DATA RECORDS:

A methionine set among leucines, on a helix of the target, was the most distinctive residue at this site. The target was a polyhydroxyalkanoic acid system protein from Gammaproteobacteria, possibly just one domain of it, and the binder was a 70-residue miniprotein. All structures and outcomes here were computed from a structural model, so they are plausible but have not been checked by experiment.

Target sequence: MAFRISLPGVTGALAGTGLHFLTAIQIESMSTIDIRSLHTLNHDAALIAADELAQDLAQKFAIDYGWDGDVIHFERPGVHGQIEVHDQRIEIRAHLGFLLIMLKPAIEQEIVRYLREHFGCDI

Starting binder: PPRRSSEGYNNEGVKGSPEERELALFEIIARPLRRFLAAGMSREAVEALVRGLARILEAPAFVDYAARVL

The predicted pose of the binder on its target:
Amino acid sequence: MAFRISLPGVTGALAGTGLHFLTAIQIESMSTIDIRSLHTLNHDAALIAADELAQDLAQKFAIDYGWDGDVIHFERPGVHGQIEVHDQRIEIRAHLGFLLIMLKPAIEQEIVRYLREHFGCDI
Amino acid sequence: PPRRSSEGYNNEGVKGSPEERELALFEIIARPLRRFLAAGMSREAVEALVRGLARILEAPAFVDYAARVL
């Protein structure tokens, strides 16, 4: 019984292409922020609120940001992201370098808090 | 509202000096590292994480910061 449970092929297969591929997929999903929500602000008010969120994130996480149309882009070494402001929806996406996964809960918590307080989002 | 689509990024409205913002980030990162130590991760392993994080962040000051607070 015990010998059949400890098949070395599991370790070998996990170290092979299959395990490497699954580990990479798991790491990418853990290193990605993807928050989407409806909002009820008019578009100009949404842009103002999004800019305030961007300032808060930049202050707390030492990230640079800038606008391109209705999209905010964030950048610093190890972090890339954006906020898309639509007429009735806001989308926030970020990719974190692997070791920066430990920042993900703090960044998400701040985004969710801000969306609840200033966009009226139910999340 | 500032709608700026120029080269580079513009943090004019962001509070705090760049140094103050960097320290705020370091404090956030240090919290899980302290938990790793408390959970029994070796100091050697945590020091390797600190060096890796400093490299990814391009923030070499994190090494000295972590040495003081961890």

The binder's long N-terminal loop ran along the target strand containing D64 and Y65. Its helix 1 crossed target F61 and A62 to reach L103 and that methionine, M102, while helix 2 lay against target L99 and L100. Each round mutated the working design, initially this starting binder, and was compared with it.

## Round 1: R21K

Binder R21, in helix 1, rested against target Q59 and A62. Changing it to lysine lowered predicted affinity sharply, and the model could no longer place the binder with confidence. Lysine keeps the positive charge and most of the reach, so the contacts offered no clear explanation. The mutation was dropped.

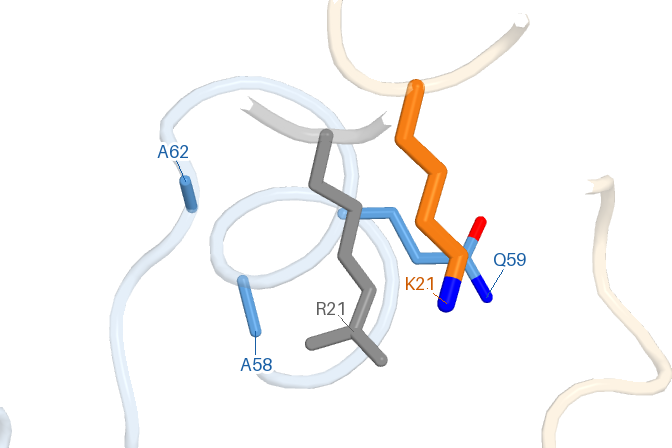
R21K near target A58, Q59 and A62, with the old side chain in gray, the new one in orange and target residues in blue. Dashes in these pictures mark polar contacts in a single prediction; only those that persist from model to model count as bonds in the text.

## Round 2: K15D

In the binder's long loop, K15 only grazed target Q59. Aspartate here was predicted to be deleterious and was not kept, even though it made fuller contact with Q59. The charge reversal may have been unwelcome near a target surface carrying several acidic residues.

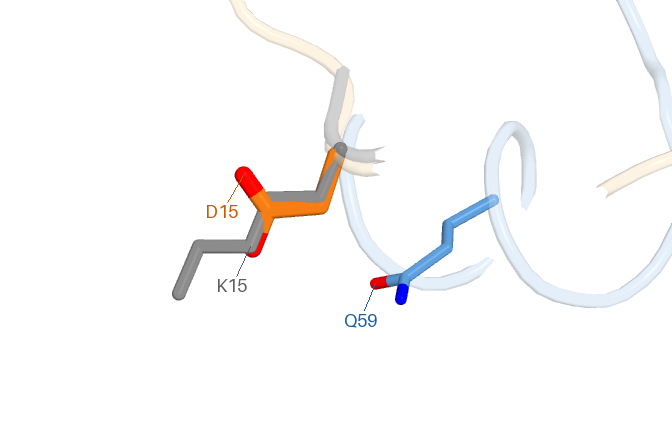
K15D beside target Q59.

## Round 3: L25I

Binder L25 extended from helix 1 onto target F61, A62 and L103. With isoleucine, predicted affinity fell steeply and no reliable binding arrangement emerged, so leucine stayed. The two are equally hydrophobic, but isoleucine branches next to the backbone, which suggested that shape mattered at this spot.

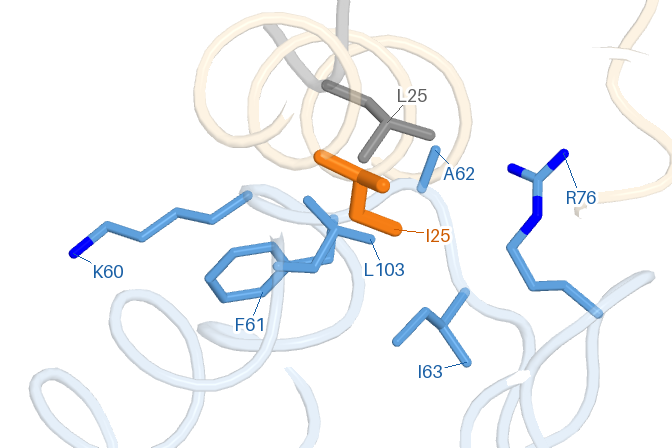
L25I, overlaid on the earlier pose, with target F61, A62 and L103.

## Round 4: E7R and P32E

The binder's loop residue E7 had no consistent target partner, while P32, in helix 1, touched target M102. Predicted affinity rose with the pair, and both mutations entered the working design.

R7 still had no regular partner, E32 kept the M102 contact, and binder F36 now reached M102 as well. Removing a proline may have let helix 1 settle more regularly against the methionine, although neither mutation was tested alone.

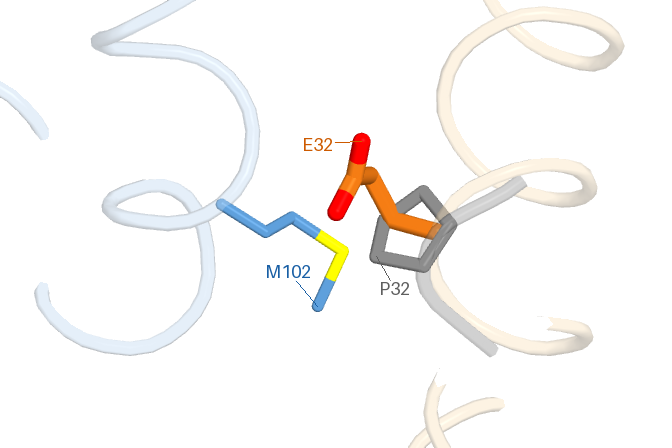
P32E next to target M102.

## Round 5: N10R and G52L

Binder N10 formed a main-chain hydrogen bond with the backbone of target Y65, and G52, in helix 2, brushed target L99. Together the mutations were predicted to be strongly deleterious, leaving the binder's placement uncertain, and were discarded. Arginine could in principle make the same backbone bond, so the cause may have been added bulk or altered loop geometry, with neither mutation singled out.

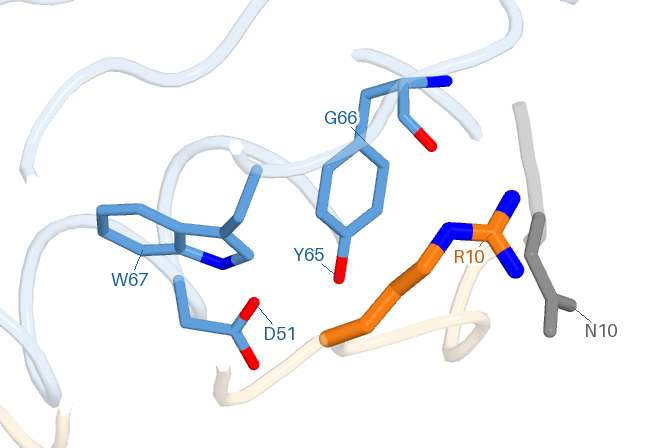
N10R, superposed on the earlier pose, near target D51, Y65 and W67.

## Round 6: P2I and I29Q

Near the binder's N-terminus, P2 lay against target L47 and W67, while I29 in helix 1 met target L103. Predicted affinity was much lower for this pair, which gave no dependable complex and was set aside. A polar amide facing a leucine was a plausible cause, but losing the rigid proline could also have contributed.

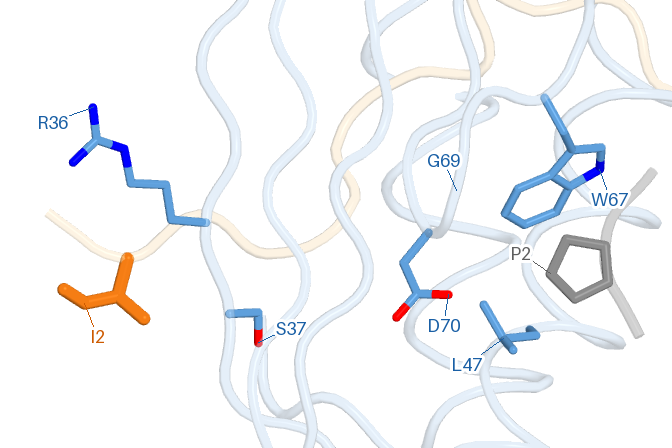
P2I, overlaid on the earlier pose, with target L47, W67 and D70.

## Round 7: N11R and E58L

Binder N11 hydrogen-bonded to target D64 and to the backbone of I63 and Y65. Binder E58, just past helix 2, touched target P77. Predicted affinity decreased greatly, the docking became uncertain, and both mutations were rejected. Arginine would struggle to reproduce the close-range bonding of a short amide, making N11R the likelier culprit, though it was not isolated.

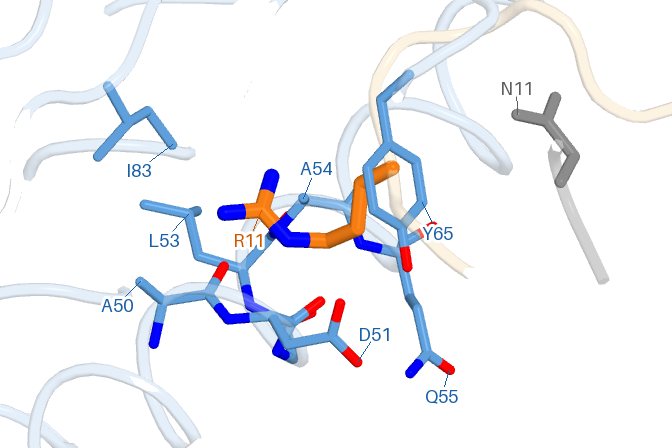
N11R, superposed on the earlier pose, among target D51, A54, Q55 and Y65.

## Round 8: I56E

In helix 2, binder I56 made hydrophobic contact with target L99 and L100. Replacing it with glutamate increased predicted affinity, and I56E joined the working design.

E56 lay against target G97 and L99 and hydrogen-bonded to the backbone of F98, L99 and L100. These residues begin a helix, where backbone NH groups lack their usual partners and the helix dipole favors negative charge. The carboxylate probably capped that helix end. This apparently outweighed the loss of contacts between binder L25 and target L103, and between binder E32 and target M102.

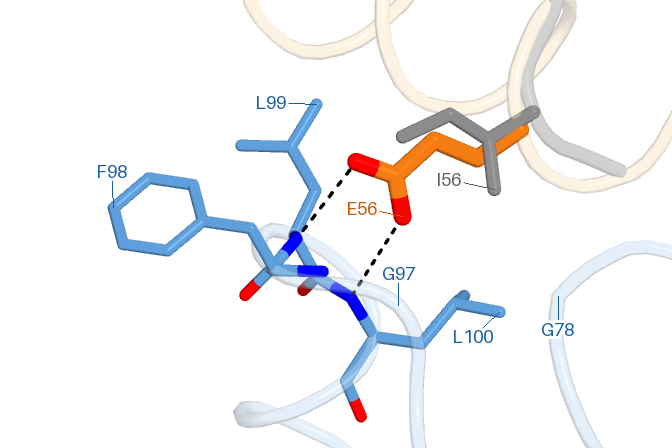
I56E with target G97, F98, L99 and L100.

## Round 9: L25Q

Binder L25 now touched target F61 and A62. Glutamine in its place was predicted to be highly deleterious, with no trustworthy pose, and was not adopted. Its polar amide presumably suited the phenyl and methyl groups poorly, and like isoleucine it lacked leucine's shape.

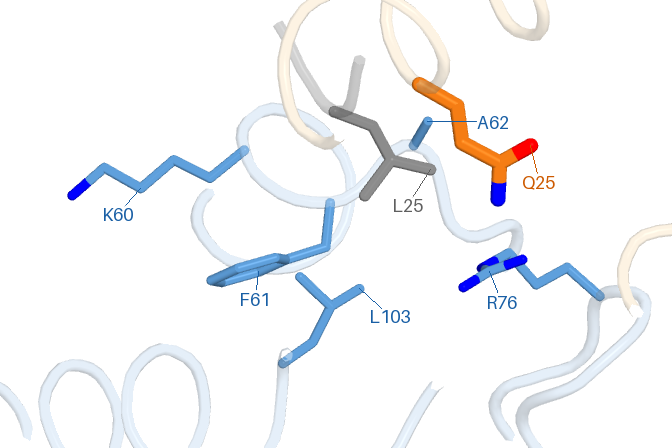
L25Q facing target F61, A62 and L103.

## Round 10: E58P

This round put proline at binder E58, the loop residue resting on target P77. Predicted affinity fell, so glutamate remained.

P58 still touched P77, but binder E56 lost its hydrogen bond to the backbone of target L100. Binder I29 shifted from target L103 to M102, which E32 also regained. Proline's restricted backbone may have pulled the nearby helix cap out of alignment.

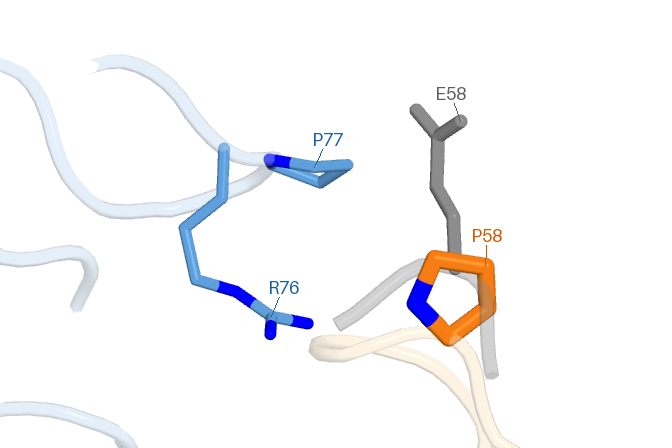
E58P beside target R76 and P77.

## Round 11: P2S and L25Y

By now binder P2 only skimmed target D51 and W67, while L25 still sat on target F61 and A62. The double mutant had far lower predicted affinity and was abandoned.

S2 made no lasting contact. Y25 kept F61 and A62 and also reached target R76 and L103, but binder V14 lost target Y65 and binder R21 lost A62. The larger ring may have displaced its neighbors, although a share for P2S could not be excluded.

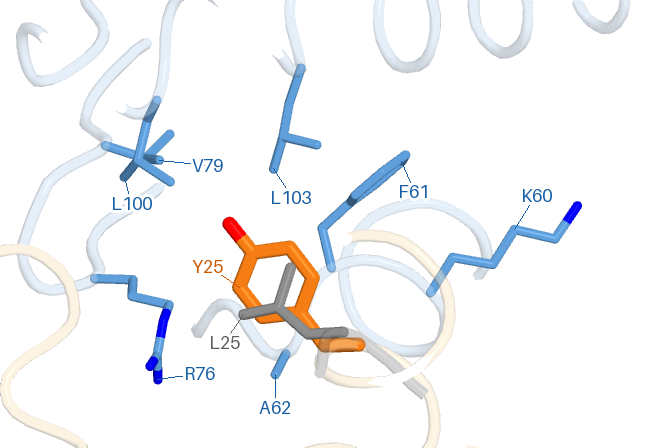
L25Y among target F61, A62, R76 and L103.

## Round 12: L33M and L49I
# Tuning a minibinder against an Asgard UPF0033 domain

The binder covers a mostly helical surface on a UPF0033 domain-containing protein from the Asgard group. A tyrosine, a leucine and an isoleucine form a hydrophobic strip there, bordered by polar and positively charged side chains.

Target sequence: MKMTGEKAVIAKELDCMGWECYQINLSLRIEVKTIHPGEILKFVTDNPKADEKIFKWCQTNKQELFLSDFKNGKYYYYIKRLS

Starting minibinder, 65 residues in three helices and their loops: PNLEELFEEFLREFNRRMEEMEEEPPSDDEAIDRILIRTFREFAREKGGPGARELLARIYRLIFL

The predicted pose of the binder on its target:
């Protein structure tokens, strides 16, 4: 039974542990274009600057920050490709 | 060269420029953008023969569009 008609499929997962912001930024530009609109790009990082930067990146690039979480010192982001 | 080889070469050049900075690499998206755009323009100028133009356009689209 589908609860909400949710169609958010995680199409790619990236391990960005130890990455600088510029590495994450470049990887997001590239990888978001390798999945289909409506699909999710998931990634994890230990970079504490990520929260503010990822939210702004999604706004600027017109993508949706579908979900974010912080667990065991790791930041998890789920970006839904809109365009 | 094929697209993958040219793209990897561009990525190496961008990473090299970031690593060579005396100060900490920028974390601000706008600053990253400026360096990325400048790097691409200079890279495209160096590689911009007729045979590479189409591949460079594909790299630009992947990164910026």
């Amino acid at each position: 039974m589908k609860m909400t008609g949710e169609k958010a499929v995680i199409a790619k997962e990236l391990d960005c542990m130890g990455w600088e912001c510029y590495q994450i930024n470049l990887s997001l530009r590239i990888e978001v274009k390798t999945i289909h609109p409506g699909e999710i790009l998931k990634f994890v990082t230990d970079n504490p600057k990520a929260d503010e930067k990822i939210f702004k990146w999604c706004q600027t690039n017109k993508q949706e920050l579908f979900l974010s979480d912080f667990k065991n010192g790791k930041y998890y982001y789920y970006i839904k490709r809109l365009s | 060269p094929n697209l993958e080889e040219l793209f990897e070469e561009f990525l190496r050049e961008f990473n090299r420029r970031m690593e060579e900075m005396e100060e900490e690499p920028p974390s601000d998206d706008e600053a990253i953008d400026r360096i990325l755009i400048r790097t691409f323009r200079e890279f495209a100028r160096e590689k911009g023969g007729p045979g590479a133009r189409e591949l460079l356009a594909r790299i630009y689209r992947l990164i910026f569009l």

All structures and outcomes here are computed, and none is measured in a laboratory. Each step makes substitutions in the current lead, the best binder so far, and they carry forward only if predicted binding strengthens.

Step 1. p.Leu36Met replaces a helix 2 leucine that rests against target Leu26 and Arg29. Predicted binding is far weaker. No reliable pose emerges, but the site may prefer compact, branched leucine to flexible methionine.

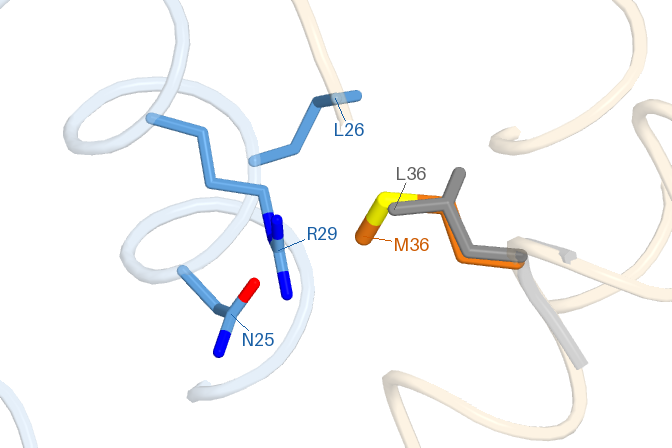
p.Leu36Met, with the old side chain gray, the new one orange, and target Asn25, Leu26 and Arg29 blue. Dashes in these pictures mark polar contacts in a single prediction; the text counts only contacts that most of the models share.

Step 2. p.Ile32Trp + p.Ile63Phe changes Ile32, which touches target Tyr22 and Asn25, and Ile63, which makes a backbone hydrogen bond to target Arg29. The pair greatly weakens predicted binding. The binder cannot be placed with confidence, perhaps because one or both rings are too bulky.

YOUR TASK: Count the lines of the records that contain the word "superposed". Give only the count.

OUTPUT FOR THIS EXERCISE: 2